#### [EXERCISE BRIEF]
Give the number of lines below that contain "MLDPAYLKSLLTLINDKHYTGMHAADLADELAPESEAPIEFTEAGHKFKYHMDEARQAGLIRQRDKPSADGWGLFVSVDGHWSFTCVALVLTPVGGEFLEELNKPKGIERLKNGLRSVGAAAGTEALKFGVAEVLKAATSGSV", with no other output.

··· EXTRACTED MATERIAL ···

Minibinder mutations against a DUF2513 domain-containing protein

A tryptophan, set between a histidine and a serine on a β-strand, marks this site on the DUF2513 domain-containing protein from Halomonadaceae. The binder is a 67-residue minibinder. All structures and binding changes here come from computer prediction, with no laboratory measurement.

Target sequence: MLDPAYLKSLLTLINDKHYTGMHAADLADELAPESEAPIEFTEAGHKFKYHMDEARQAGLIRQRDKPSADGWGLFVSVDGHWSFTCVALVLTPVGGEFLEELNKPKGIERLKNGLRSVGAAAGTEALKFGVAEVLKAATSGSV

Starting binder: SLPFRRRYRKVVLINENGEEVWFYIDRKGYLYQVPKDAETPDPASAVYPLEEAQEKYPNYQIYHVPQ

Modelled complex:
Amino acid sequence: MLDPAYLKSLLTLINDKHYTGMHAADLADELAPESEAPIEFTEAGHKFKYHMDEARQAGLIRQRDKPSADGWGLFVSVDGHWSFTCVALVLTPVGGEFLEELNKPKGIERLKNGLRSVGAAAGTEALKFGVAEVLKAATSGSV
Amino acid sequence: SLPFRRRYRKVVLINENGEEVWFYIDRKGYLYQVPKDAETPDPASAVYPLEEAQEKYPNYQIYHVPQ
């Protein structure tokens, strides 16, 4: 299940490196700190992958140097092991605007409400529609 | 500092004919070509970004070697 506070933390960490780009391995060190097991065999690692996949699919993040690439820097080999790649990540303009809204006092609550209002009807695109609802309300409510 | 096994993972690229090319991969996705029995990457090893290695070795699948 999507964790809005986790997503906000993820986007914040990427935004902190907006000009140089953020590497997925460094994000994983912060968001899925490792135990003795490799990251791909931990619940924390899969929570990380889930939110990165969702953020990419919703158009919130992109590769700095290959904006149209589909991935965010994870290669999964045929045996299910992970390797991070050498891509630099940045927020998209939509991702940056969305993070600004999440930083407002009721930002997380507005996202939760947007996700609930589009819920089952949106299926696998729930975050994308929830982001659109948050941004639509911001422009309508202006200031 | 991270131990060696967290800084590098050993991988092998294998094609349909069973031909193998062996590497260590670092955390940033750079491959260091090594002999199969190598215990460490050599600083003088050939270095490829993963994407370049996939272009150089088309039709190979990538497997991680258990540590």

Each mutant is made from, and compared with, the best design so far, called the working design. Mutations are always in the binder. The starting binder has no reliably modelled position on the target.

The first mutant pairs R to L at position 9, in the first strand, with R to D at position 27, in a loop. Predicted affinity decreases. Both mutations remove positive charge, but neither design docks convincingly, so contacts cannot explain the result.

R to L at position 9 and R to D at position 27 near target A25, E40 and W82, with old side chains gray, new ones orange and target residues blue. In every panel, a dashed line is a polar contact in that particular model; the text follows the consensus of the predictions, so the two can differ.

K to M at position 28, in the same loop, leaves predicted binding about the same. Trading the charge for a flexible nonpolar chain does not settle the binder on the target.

···

#### [RESPONSE BELOW]
2